(Items listed in a dataset)
--- --- ---

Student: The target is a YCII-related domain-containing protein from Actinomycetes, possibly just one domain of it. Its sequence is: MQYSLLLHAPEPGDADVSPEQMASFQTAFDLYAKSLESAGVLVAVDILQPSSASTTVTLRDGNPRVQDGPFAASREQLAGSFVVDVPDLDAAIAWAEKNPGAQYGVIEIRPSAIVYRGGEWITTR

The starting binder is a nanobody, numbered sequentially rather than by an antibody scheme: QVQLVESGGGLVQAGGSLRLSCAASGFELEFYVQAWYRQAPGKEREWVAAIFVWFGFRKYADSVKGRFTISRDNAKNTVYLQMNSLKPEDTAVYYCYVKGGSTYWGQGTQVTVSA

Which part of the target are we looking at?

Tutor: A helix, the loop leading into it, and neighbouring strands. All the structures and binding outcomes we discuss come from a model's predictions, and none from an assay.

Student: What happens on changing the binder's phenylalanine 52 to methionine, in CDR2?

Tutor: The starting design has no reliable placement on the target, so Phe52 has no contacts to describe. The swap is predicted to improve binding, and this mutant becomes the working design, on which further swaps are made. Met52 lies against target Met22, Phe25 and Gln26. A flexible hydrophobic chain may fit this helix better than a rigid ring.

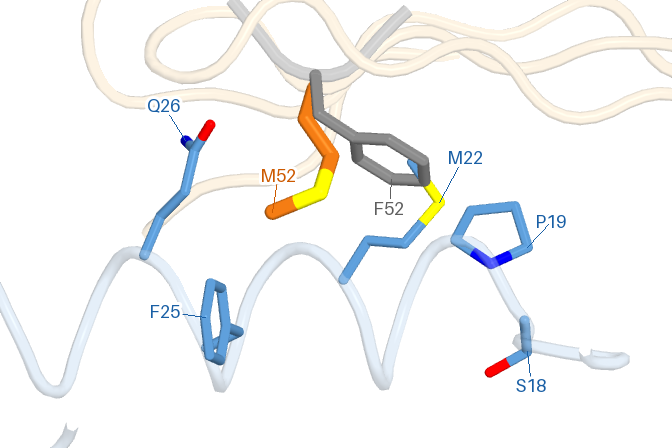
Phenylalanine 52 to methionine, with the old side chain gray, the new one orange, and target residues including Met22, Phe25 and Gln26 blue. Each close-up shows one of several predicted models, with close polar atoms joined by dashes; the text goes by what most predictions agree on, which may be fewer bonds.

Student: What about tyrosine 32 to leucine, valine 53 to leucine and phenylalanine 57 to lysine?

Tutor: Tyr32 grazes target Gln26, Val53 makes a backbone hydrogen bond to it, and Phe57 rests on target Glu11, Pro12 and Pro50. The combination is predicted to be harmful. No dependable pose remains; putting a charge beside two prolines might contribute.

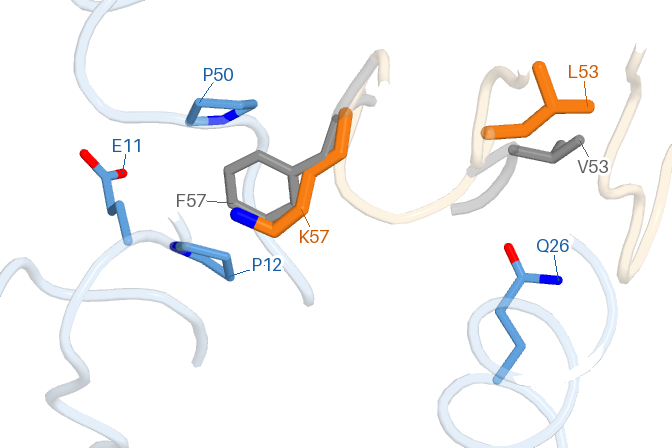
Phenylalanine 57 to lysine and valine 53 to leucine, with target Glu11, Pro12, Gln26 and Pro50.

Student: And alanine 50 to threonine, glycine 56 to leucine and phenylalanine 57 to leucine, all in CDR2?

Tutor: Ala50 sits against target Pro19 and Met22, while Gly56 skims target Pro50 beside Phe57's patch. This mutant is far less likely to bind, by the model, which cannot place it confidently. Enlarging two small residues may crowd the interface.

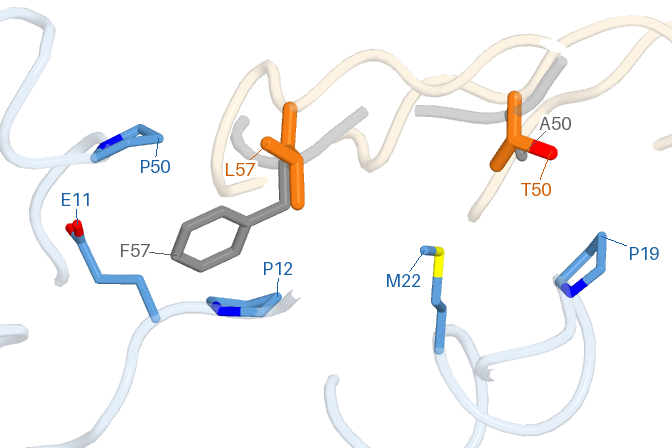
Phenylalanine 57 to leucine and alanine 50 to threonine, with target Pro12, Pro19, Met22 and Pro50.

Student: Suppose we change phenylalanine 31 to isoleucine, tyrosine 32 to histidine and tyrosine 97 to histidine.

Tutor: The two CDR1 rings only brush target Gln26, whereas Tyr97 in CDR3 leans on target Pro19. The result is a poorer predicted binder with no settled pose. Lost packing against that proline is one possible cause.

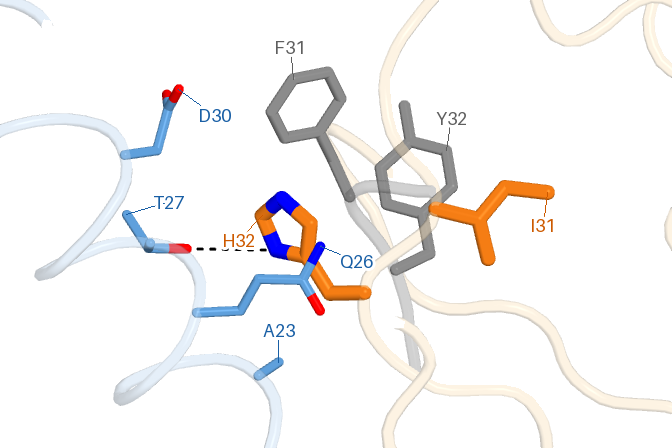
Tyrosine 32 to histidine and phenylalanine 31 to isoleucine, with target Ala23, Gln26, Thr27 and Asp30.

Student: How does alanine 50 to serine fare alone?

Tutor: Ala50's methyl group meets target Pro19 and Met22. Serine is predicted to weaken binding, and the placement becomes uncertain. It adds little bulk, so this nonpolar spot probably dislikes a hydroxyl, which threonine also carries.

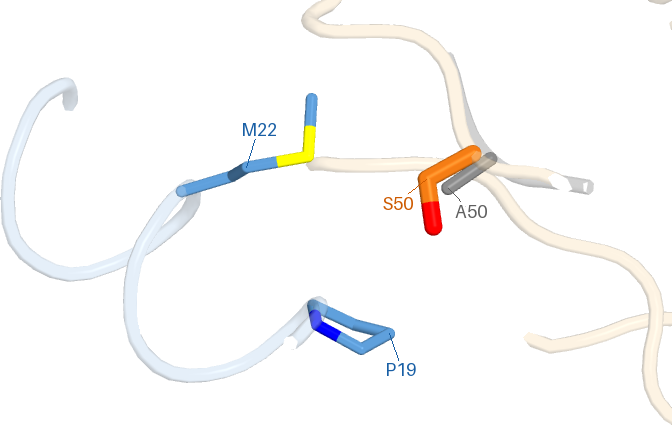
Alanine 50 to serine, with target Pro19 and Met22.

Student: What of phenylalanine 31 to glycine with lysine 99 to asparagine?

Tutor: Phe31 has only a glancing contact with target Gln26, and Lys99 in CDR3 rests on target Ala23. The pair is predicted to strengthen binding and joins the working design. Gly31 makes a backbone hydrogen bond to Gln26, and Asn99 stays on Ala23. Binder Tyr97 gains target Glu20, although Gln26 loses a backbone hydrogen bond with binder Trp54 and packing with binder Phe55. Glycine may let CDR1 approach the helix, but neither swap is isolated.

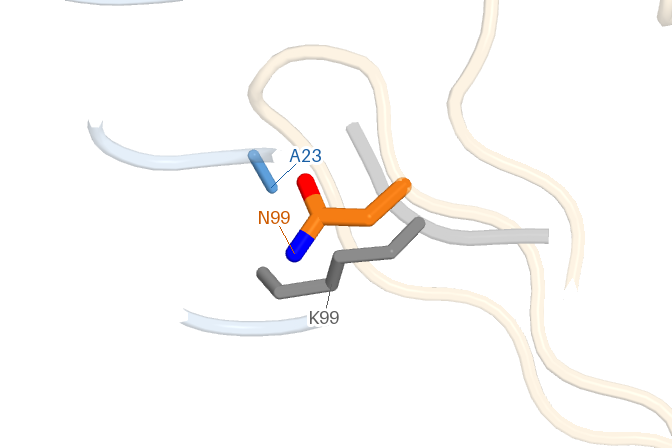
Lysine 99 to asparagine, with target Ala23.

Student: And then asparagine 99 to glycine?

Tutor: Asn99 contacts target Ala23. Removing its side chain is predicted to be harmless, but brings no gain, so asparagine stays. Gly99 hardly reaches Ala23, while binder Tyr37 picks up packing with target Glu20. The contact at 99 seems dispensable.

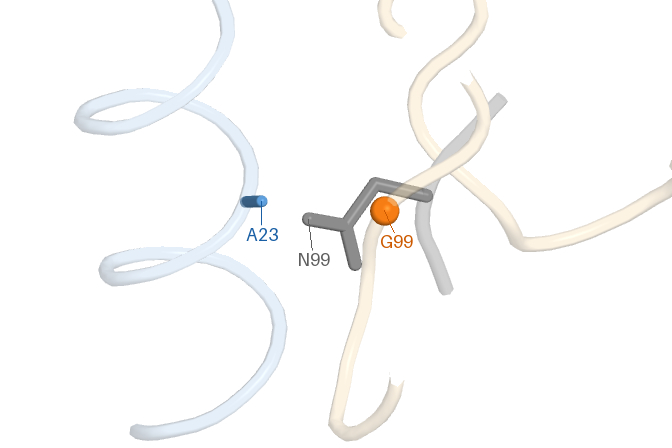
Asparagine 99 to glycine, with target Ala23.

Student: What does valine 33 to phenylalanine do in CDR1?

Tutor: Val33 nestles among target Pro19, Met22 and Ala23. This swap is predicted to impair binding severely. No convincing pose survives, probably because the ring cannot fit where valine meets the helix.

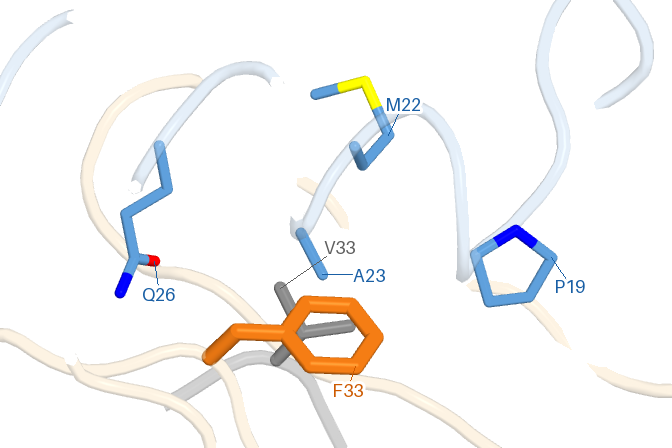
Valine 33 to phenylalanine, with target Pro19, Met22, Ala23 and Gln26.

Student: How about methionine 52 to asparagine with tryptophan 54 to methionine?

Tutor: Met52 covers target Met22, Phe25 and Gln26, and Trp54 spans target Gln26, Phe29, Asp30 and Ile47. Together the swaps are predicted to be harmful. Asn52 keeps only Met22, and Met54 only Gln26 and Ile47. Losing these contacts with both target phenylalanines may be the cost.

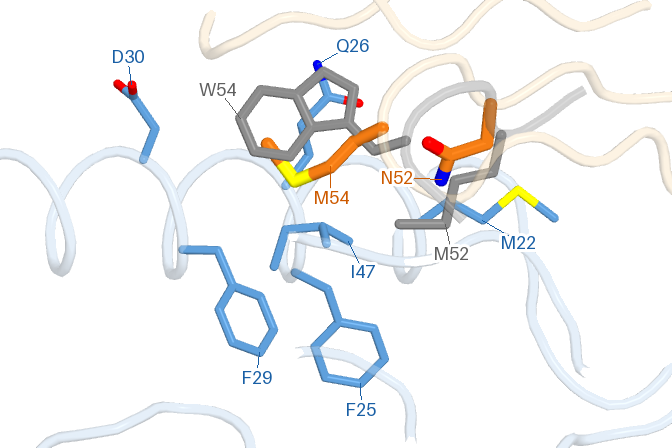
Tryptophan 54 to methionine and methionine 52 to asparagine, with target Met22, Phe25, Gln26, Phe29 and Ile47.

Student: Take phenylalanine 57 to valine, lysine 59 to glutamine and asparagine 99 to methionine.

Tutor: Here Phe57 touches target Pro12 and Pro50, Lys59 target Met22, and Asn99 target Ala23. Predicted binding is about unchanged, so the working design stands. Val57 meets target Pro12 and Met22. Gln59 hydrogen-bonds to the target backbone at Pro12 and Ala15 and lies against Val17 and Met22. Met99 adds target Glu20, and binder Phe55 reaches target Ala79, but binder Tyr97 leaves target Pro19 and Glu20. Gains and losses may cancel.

--- --- ---

- _Exercise_:
In the data above, retype exactly and only the lines between the one holding "Phenylalanine 52 to methionine, with" and the one holding "Student: What about", inclusive.

- _Solution to this problem_:
Phenylalanine 52 to methionine, with the old side chain gray, the new one orange, and target residues including Met22, Phe25 and Gln26 blue. Each close-up shows one of several predicted models, with close polar atoms joined by dashes; the text goes by what most predictions agree on, which may be fewer bonds.

Student: What about tyrosine 32 to leucine, valine 53 to leucine and phenylalanine 57 to lysine?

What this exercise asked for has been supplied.